## ENTRIES SHOWN
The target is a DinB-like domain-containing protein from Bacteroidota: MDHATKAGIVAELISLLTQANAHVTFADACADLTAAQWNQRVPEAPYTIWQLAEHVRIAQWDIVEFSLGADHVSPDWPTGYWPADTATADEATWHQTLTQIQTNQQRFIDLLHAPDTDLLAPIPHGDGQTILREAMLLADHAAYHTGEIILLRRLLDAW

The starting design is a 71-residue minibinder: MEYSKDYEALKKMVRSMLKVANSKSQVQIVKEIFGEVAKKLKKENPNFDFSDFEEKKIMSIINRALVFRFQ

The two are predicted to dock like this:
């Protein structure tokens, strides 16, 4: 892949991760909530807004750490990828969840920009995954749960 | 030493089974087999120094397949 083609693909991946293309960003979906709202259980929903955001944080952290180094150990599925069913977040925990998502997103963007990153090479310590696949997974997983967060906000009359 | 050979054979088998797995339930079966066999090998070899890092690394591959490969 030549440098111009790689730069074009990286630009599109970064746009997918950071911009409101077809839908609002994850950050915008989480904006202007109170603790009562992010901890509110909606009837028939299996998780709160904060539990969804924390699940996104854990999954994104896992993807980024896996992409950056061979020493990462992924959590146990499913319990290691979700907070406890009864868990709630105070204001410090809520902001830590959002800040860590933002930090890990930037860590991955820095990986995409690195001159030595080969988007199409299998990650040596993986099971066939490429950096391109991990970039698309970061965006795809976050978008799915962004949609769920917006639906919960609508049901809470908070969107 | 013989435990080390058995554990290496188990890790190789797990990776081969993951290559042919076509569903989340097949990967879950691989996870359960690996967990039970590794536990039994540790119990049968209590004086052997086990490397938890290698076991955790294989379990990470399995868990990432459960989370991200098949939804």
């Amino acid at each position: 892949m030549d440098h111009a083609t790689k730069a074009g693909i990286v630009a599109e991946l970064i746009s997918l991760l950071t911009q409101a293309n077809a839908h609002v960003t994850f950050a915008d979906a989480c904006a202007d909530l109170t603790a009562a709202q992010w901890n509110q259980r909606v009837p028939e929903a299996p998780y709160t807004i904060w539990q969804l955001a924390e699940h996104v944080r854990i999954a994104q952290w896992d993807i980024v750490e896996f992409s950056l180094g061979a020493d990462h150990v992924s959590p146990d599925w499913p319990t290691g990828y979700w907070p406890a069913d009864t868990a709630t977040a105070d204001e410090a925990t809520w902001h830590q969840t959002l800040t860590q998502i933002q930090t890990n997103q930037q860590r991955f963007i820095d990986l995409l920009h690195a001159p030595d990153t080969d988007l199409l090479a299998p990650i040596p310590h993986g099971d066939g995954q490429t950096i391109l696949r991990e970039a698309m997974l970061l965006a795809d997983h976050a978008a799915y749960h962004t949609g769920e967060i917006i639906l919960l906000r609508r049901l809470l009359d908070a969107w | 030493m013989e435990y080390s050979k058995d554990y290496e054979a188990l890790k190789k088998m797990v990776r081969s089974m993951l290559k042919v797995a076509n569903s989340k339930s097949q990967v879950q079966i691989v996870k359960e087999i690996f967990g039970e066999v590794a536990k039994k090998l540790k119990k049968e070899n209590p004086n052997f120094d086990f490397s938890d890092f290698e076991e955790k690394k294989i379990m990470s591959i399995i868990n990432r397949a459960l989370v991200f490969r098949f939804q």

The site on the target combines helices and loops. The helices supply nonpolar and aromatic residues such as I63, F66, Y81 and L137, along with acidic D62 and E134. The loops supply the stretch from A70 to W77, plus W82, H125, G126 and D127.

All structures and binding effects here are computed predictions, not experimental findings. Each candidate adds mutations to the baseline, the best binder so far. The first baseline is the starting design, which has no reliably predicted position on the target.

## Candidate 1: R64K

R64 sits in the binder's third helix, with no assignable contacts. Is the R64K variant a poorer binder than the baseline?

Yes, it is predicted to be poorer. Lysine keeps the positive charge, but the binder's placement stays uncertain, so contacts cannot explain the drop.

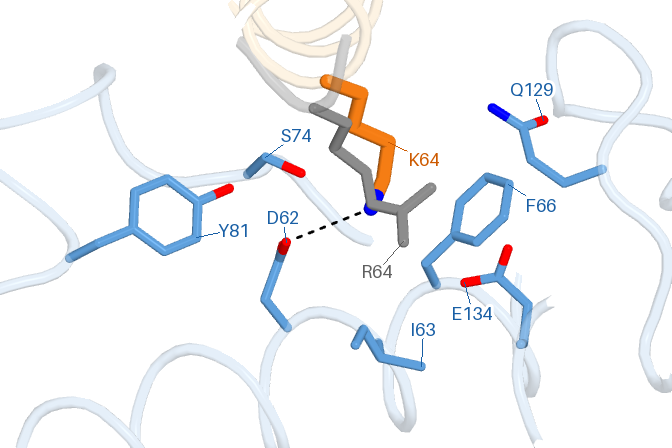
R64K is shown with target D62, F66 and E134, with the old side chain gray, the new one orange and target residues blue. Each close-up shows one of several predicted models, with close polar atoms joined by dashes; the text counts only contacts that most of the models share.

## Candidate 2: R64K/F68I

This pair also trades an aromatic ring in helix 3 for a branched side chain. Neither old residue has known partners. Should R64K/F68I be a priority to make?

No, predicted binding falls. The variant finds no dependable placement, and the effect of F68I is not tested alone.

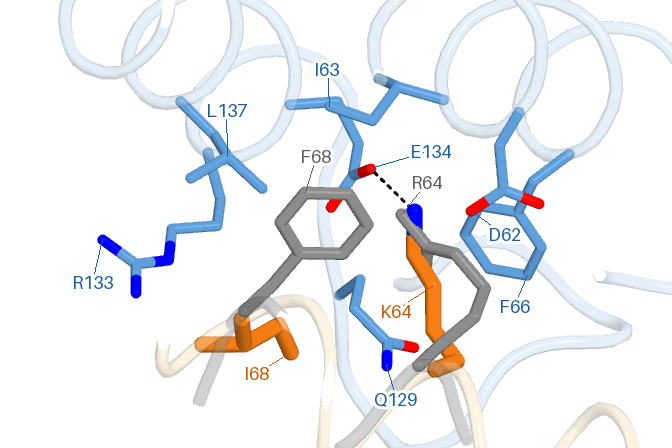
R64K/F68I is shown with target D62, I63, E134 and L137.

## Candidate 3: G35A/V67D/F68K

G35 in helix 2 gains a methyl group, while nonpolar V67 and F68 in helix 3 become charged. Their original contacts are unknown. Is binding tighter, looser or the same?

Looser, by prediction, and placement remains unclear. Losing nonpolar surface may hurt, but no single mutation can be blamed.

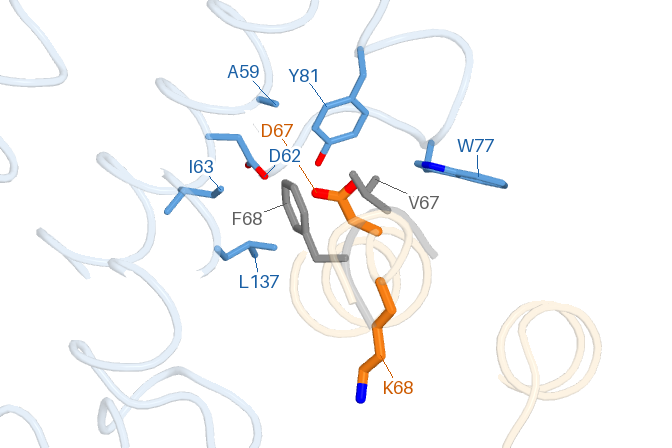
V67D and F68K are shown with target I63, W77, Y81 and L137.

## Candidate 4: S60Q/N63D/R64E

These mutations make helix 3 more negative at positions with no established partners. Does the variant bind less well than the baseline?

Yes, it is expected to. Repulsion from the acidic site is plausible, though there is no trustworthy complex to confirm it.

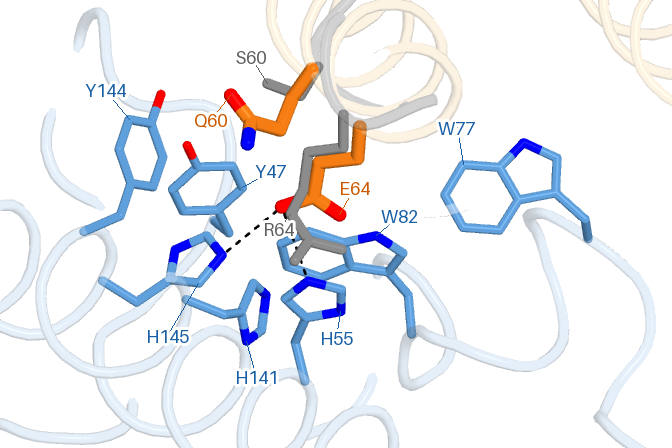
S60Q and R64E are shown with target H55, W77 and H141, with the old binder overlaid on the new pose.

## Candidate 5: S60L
...
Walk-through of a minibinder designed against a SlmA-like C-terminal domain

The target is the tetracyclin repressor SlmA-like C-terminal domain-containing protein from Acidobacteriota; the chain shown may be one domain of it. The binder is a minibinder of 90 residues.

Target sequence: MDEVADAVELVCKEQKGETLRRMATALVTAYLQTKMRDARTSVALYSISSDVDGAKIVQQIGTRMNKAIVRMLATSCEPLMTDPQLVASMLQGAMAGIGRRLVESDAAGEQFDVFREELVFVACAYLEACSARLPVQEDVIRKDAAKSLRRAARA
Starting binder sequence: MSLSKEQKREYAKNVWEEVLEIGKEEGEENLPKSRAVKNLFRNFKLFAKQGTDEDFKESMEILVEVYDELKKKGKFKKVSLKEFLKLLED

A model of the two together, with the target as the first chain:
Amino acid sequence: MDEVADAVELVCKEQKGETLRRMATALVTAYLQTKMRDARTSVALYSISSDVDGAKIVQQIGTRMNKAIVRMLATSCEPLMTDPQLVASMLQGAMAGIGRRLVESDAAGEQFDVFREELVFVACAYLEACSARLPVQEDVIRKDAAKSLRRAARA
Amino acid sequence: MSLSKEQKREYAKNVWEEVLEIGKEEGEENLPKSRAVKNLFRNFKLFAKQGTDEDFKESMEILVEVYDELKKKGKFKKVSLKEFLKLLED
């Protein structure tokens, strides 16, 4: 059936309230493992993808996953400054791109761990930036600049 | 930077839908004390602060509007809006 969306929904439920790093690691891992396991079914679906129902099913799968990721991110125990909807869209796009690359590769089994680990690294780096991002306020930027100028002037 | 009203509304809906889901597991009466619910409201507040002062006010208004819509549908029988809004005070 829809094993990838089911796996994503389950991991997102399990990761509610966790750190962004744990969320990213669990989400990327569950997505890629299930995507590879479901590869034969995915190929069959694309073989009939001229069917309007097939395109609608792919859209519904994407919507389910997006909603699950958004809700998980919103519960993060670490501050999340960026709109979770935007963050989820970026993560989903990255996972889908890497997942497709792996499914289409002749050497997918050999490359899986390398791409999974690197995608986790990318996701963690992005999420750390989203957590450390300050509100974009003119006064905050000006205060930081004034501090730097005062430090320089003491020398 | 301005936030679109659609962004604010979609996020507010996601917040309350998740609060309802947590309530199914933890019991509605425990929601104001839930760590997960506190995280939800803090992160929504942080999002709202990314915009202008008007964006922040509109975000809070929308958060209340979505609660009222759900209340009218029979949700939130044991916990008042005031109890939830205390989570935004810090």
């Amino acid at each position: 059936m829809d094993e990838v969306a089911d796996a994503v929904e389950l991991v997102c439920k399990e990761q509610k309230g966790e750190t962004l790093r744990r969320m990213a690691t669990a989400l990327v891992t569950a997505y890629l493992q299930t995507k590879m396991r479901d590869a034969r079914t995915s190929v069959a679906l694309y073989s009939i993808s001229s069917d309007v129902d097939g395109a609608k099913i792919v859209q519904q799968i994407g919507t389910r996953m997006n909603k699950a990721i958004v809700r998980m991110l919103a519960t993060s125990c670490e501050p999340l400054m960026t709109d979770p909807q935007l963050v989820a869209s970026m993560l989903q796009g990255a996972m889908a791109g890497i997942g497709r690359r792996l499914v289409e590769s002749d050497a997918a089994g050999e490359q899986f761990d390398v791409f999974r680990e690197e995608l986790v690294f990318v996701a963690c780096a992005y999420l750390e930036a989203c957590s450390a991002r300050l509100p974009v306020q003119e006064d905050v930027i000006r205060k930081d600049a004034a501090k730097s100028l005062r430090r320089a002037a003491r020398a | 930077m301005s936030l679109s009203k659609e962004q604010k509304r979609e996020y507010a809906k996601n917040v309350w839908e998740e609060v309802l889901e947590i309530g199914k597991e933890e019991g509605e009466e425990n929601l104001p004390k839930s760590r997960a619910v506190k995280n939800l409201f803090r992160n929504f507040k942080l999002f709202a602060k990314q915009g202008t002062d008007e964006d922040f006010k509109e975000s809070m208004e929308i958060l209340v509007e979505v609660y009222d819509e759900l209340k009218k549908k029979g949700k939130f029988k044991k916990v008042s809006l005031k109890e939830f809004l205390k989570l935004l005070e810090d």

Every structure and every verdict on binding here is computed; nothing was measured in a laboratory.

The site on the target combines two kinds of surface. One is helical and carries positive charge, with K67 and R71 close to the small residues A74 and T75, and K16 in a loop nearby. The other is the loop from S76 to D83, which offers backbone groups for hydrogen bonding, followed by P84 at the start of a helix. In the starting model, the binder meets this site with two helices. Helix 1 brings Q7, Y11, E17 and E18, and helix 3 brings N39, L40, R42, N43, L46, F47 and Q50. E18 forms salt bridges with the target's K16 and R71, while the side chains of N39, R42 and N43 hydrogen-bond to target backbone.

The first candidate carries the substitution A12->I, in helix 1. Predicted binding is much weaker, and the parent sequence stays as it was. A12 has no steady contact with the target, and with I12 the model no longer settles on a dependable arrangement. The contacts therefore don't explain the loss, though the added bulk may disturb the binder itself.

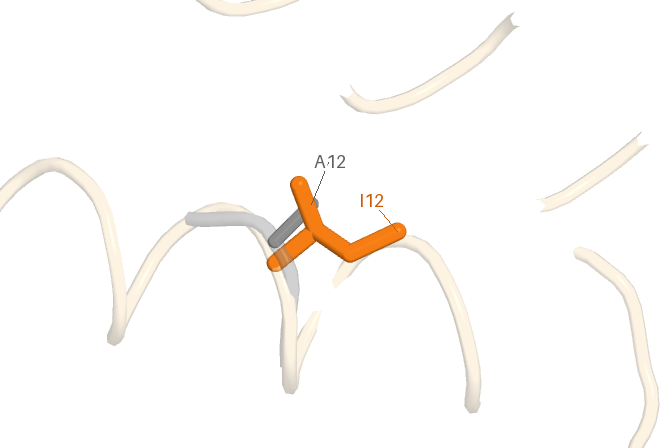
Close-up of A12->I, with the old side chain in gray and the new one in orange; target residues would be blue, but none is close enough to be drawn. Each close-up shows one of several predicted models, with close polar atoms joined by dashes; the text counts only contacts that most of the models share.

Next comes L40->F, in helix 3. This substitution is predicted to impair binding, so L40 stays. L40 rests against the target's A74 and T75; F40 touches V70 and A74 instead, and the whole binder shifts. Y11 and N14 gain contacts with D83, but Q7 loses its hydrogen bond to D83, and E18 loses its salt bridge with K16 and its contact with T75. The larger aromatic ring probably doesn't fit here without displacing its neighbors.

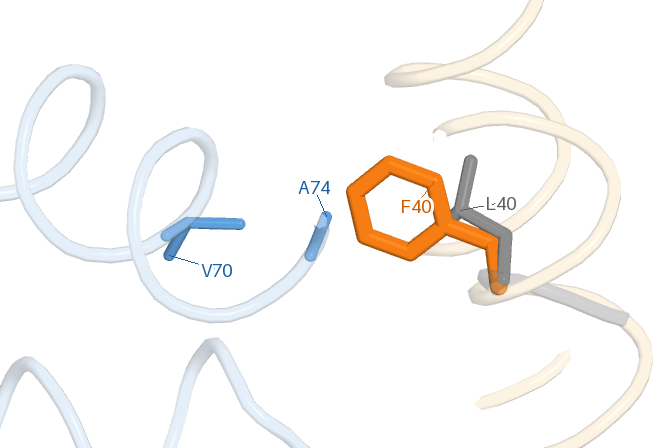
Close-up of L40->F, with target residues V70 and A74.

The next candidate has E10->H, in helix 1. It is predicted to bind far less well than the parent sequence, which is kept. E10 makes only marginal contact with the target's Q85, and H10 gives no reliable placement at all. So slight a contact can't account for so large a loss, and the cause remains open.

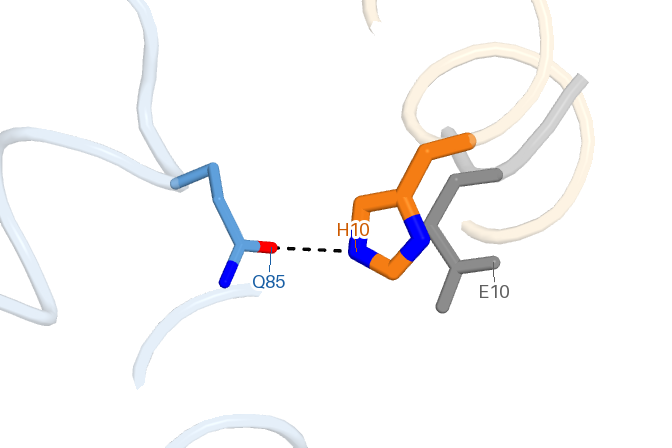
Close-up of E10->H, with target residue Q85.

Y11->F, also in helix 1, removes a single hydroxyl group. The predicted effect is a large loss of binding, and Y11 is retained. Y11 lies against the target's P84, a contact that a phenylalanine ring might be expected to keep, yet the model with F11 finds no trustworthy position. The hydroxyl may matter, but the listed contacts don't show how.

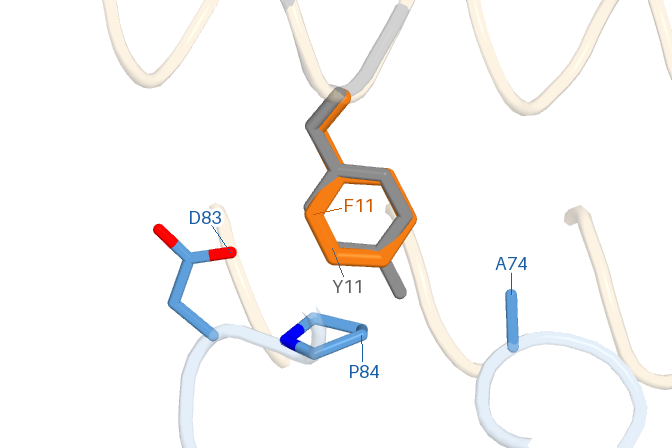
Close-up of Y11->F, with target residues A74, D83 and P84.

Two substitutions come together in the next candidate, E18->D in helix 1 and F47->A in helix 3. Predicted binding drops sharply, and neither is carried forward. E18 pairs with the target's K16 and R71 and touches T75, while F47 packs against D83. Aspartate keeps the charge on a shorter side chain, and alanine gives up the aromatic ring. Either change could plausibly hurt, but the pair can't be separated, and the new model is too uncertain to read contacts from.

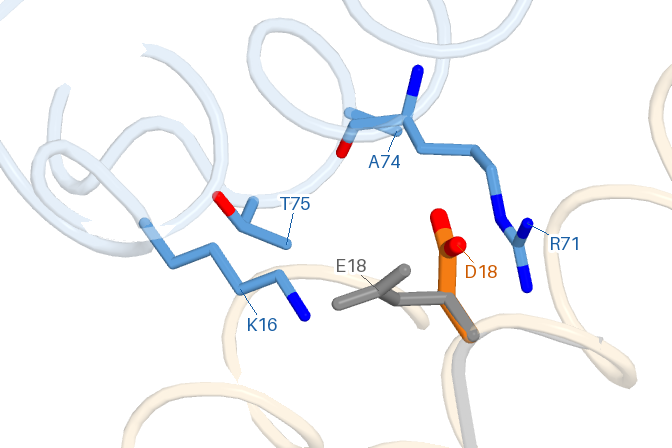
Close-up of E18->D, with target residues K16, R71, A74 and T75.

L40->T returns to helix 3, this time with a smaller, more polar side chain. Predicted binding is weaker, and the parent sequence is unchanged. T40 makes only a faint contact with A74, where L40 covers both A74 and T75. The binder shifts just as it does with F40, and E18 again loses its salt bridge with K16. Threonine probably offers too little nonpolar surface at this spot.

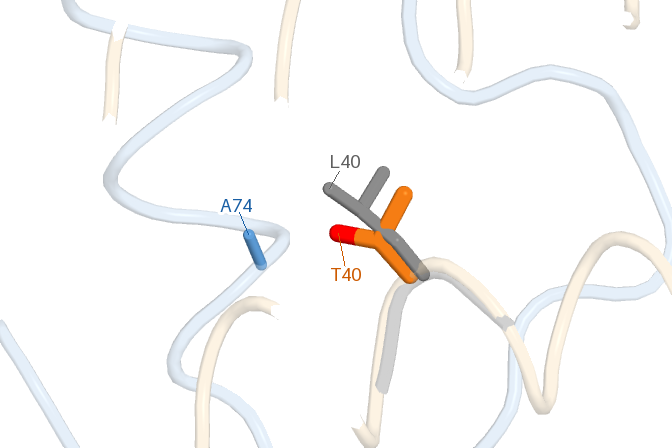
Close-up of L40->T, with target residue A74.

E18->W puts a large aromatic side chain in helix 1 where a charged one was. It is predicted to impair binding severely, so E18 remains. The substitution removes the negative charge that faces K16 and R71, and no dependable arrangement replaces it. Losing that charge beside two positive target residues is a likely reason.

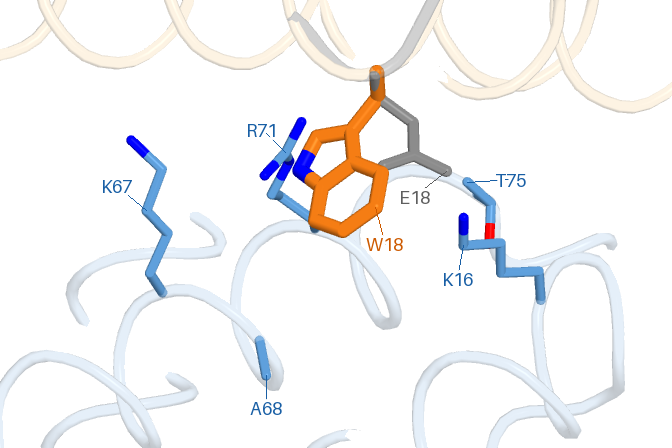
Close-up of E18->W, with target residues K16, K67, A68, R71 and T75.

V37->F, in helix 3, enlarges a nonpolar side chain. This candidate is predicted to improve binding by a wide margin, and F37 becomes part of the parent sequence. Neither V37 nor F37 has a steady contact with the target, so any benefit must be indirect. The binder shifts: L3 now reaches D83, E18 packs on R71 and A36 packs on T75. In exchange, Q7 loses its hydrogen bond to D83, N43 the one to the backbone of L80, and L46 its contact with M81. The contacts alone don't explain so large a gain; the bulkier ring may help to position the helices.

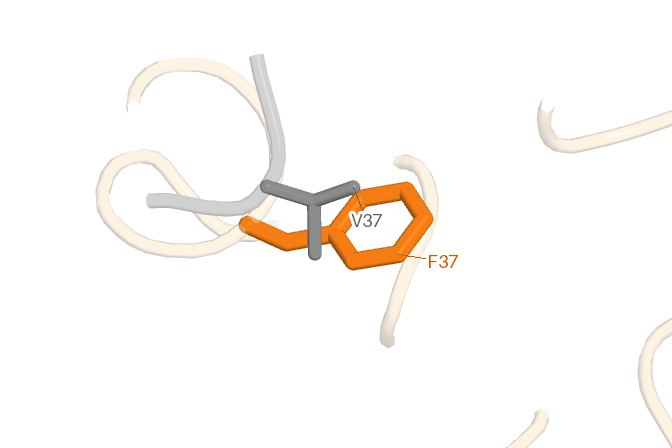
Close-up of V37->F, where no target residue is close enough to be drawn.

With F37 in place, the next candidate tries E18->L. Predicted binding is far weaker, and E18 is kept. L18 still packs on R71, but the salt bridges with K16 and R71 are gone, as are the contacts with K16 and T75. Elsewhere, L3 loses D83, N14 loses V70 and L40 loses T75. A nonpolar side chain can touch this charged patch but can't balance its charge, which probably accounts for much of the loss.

## WHAT THE EXERCISE ASKS
In the entries above, which lines run from the one with "Close-up of Y11->F, with" up to and including the one with "Close-up of E18->D, with"? Write them out exactly, without the pictures.

## TASK ANSWER
Close-up of Y11->F, with target residues A74, D83 and P84.

Two substitutions come together in the next candidate, E18->D in helix 1 and F47->A in helix 3. Predicted binding drops sharply, and neither is carried forward. E18 pairs with the target's K16 and R71 and touches T75, while F47 packs against D83. Aspartate keeps the charge on a shorter side chain, and alanine gives up the aromatic ring. Either change could plausibly hurt, but the pair can't be separated, and the new model is too uncertain to read contacts from.

Close-up of E18->D, with target residues K16, R71, A74 and T75.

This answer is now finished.